# Supplied material
▶
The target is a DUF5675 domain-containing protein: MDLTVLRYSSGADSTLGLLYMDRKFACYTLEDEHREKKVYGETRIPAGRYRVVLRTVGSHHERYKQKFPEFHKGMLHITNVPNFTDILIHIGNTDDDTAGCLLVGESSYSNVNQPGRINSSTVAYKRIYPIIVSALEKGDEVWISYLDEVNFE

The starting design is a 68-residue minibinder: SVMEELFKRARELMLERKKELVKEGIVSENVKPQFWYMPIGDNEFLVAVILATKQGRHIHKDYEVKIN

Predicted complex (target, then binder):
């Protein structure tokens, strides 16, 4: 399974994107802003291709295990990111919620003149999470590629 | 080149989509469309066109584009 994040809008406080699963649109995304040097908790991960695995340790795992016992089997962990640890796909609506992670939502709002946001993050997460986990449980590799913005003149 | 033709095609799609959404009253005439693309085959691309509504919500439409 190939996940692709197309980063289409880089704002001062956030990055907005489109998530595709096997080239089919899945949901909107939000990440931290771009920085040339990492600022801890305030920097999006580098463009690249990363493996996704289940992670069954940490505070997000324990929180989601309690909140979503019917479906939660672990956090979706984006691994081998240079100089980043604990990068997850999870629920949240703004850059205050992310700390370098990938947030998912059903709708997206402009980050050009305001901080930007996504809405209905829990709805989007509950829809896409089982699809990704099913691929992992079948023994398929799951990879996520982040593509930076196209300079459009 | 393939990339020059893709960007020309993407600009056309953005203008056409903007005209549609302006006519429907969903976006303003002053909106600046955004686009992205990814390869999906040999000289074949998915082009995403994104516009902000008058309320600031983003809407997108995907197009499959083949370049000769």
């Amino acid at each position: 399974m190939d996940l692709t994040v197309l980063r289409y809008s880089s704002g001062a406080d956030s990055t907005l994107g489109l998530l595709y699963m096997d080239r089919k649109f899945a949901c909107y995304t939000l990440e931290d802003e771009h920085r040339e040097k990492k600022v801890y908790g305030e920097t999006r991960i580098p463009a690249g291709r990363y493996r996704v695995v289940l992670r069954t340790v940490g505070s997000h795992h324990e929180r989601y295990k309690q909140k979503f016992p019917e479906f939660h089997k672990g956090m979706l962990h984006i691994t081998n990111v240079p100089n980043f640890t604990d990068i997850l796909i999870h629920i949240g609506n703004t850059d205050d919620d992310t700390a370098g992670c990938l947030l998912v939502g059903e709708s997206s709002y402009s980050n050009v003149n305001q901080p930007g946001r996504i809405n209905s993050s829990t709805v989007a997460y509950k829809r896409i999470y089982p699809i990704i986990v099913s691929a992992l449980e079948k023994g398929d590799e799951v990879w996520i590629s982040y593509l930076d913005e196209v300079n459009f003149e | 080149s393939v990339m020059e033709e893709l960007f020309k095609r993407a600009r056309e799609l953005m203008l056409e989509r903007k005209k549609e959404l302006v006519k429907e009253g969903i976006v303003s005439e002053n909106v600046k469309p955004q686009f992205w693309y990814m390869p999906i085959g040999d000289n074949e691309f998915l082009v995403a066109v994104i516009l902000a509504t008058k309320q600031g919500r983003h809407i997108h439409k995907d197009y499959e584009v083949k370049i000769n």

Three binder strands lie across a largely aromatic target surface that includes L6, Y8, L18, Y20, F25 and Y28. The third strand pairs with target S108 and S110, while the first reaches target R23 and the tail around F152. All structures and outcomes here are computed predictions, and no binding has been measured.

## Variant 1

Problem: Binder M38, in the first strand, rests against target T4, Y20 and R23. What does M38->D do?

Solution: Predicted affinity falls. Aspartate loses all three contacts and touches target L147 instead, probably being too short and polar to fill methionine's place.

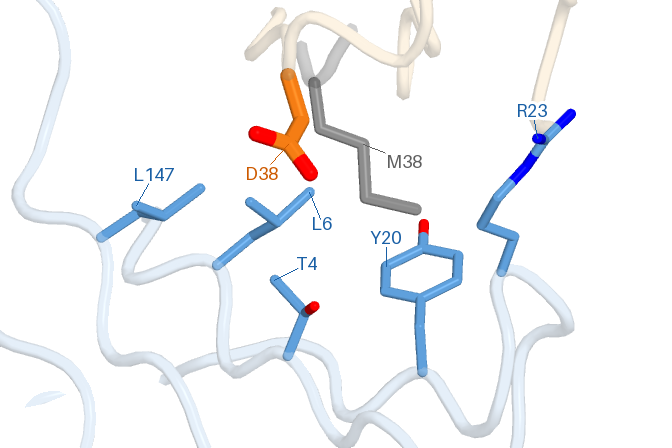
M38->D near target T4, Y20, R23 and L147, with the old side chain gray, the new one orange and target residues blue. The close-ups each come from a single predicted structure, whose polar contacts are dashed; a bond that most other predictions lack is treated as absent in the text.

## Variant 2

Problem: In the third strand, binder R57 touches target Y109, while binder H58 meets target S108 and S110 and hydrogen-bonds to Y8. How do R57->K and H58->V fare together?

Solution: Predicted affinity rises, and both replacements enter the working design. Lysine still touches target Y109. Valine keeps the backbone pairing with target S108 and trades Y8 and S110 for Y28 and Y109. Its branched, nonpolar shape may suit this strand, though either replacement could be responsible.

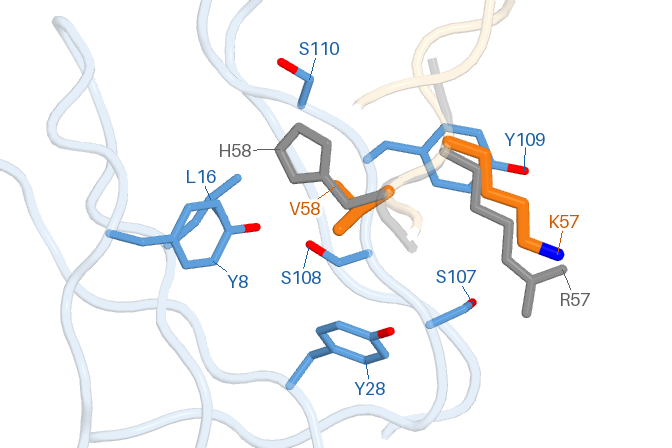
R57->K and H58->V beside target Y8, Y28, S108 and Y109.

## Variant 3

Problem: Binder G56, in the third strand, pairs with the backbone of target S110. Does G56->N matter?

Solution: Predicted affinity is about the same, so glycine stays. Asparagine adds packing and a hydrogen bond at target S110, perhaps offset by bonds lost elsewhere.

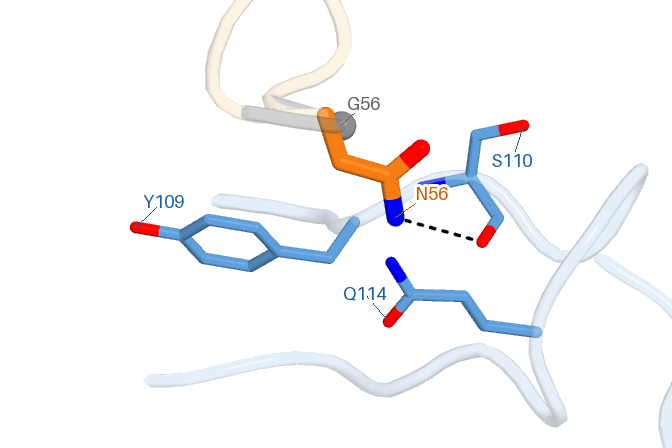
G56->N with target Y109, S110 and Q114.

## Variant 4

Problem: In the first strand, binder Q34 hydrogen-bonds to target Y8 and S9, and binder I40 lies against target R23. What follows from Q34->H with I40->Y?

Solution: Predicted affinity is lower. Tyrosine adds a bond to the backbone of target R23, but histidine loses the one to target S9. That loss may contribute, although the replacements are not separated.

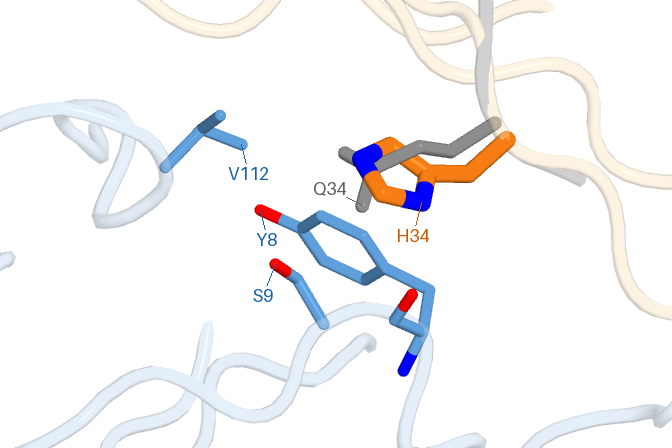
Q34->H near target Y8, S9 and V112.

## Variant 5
◀
▶
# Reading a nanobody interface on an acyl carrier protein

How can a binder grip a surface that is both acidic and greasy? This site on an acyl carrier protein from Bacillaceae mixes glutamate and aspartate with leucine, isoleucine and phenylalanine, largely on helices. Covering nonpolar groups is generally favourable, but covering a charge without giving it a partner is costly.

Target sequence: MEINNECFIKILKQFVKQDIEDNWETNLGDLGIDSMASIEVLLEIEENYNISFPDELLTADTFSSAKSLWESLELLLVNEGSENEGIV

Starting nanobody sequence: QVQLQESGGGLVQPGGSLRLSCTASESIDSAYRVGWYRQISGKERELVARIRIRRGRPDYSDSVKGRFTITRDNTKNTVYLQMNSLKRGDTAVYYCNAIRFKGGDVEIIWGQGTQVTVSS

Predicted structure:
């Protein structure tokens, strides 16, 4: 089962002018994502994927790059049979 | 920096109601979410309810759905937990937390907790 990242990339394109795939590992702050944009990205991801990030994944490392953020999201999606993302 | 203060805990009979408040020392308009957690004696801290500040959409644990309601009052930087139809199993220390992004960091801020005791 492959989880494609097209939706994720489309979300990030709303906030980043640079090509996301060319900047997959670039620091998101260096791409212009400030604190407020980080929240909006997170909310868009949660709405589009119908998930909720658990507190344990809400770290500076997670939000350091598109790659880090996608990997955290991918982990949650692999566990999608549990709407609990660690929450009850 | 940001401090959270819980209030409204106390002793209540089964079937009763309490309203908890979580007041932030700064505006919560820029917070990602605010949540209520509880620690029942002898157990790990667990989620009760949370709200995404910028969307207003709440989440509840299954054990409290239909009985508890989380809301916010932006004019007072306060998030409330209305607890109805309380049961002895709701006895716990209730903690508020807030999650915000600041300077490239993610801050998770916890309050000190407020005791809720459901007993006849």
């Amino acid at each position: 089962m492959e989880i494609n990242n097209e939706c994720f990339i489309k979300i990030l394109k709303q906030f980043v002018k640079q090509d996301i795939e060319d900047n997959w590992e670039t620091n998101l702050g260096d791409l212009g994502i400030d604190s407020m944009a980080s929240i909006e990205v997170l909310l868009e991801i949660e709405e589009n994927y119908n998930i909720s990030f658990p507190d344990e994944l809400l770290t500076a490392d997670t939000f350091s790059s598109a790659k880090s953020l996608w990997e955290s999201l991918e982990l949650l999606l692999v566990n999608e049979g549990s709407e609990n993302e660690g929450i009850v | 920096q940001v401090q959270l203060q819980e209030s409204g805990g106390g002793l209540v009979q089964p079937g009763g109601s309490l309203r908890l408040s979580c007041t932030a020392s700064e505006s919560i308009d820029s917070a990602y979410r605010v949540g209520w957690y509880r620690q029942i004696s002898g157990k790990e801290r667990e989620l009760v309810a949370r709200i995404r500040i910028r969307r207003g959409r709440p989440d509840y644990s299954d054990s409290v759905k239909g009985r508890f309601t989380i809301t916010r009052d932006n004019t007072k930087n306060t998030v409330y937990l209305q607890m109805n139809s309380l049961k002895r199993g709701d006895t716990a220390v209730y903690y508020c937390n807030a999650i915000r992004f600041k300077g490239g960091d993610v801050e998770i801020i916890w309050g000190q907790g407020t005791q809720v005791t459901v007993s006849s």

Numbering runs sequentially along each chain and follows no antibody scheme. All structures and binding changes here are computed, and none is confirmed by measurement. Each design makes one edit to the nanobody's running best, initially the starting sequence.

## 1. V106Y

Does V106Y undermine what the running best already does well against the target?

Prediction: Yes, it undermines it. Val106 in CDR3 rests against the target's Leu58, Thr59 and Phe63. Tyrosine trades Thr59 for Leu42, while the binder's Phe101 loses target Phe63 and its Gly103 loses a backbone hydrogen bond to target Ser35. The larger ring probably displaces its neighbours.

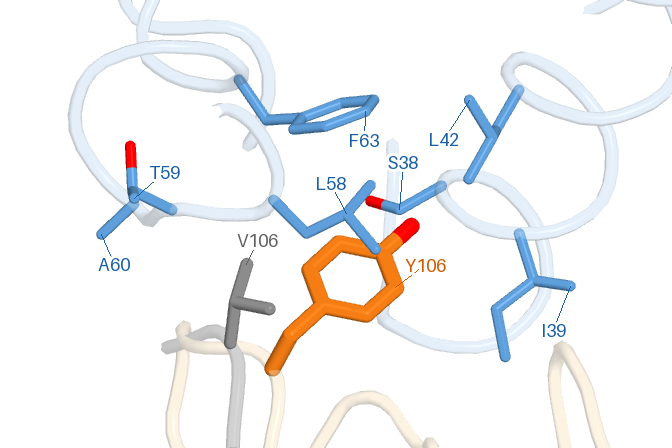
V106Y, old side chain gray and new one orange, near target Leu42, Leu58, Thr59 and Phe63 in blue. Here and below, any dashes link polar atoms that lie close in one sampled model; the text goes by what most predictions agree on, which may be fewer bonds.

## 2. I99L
◀
# To do
Go through the listing above. Show each line where the word "pairs" is found.

# Reply
Three binder strands lie across a largely aromatic target surface that includes L6, Y8, L18, Y20, F25 and Y28. The third strand pairs with target S108 and S110, while the first reaches target R23 and the tail around F152. All structures and outcomes here are computed predictions, and no binding has been measured.
Problem: Binder G56, in the third strand, pairs with the backbone of target S110. Does G56->N matter?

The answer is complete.